The ahi poke was the best of the lot. It was seared on the outside and was very flavorful. The rayu sauce, which is basically a sesame seed oil infused with hot chiles, gave the ahi a good spicy bite to the taste. The rest of the appetizers were rather pedestrian. The skewered shrimp were underwhelming. The lobster potstickers were just OK, as well. They were topped with a miso butter sauce that was pretty nondescript. And the ribs had a smoky Szechuan taste, but were sort of tough and unappealing after the first bite.
The next part of the meal featured the salad. It was a plate of mixed greens topped with a lilikoi dressing, bleu cheese crumbles, onions and pecans. Now, I love anything to do with lilikoi - I fell in love with anything to do with lilikoi when we were in Hawaii. Lilikoi margaritas, lilikoi syrup - lilikoi goes with anything and makes it that much better. But the lilikoi dressing at Roy's was underwhelming. There was a hint of sweetness like you get with lilikoi, but it didn't have that WOW taste that I'd grown to love with lilikoi.
The main entrees for the prix fixe menu are similar to what you would find on the regular menu at Roy's. While many items are the same from Roy's location to Roy's location, each chef is allowed to infuse their own signature items on their local menu. The prix fixe menu allowed choices from five different entrees including an 8 oz. beef filet, blackened ahi, and a macadamia nut encrusted mahi mahi. All three I considered before I opted for the blackened ahi.
Here's my blackened ahi, which I'm not certain it was blackened at all. It was topped with some pickled cabbage - it may have been bok choy - and placed upon a bed of rice and a green leaf, also indescribable, with a pool of spicy soy mustard butter sauce which didn't seem to be all that spicy.
The ahi tuna, although not blackened the way I think of blackened fish, was still fresh and flavorful. It was a thick chunk of fish, almost two and a half inches thick. It had a great texture to it and had a little bit of marbling for that fatty tuna taste that is oh so good. I was happy with my ahi filet, other than the fact that it wasn't blackened and the sauce was rather bland.
However, others at the end of the table who got the ahi tuna weren't happy with it. My colleague John felt the tuna was "fishy" in taste and not all that great. A couple of the Cambridge Audio guys - Brits who know a little bit about fish - also felt their ahi tuna was not up to par.
Peter, who was seated next to me, got the macadamia nut encrusted mahi mahi. He declared it to be "excellent". I was not keen on macadamia nuts before our trip to Hawaii, but quickly fell in love with those rich tasting morsels when we were on the Big Island. But I'm not certain that I'd care for them with fish.
A nice touch to end the evening was a dessert tray (which I didn't participate in) and some champagne, complements of the guys at Cambridge Audio.
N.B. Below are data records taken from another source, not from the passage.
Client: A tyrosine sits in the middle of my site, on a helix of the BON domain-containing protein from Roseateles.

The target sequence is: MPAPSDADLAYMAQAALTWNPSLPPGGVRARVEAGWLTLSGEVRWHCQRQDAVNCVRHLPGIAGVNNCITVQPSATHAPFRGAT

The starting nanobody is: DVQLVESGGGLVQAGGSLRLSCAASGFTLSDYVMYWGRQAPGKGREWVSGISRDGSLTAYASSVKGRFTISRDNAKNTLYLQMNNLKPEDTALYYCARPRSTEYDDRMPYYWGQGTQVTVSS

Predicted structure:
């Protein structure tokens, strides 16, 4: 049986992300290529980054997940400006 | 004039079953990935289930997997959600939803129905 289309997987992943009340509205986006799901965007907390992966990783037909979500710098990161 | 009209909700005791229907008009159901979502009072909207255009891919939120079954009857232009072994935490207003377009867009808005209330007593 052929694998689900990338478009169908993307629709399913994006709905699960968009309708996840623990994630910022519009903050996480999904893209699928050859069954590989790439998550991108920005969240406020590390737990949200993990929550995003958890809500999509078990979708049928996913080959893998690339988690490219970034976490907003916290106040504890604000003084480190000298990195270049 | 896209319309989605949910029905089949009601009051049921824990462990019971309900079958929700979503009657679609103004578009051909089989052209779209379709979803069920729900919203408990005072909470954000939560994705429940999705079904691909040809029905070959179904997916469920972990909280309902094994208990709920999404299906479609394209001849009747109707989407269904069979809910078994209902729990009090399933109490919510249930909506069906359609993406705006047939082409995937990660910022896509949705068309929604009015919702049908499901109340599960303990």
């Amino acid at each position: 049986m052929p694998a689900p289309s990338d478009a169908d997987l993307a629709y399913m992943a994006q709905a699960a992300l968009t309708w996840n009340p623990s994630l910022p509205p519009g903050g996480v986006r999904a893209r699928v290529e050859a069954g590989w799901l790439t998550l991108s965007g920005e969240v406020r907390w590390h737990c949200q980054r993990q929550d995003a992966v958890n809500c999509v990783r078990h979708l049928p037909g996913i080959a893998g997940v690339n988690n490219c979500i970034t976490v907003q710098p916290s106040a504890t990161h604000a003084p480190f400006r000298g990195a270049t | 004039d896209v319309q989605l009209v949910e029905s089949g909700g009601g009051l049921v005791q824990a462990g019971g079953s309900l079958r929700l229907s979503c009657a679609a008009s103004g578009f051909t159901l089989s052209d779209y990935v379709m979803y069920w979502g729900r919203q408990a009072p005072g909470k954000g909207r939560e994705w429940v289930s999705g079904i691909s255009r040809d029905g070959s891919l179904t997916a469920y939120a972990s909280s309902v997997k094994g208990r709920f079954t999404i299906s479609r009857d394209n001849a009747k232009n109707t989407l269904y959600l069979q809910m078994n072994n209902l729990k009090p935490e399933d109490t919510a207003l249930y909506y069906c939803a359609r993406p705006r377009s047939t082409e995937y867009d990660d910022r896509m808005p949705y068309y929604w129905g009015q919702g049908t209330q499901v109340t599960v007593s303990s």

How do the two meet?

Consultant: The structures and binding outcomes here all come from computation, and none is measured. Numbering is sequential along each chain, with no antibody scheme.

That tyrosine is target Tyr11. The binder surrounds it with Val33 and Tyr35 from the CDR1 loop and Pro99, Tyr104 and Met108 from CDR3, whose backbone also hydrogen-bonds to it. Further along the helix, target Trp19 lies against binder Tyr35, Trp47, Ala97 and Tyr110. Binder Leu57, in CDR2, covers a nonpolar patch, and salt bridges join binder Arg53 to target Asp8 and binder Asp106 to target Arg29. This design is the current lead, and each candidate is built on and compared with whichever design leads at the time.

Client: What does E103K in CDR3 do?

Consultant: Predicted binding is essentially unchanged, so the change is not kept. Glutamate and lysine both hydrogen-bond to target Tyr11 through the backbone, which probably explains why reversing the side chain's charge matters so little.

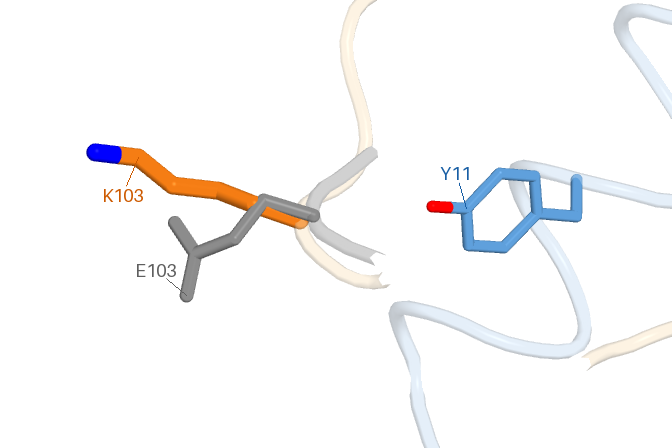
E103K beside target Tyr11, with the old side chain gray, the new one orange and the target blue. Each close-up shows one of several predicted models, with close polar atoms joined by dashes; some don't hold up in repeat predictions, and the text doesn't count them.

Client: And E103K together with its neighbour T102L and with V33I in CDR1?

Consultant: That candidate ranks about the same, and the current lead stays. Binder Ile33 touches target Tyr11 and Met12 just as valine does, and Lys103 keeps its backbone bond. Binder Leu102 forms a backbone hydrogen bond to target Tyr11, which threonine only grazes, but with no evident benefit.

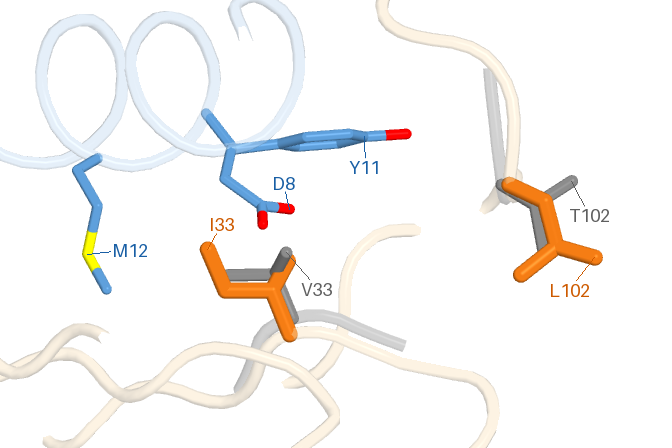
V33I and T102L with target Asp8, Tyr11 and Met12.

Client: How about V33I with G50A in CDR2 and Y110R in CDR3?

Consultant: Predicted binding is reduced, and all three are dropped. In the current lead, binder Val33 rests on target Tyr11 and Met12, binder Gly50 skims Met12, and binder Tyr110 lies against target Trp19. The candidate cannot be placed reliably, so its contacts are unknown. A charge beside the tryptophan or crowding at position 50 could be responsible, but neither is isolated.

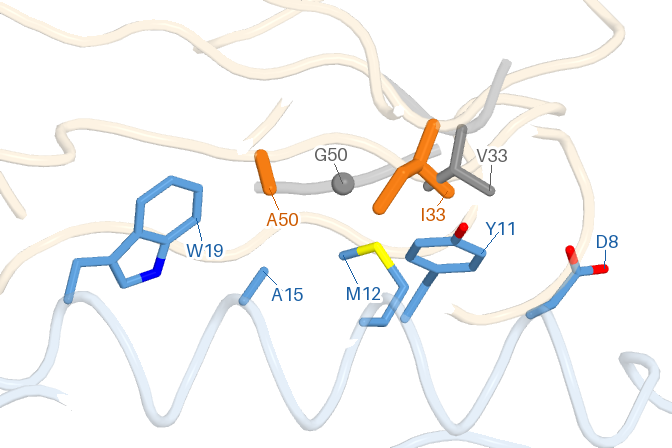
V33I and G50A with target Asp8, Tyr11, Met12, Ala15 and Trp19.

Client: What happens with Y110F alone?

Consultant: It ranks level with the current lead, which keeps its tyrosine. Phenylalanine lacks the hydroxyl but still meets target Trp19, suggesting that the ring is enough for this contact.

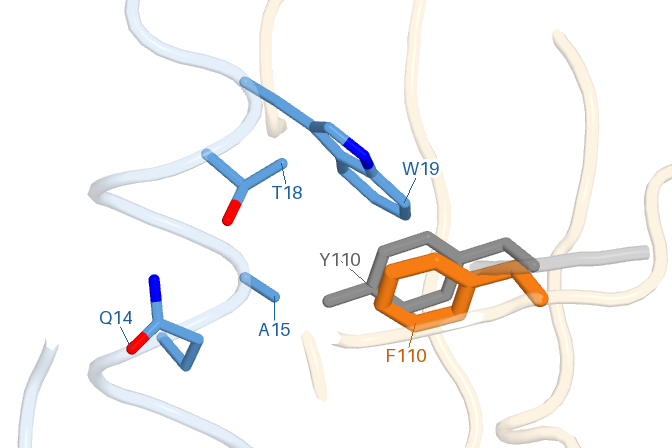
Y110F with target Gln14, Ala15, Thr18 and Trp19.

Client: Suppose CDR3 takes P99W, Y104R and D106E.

We toasted our friendship and the hope for a stellar year in 2012. It was a good evening all the way around.
Even with mixed reviews from those in our party, I thought my meal at Roy's Hawaiian Fusion was interesting and above average. But I'm not certain that in the future I'd seek out a Roy's to have a meal. I don't know, I always have trouble finishing posts like this. I did like Roy's, but it didn't trip my trigger as some place that I absolutely have to go back to. If someone suggests going to Roy's in the future, I won't say no. But I may look for alternatives first.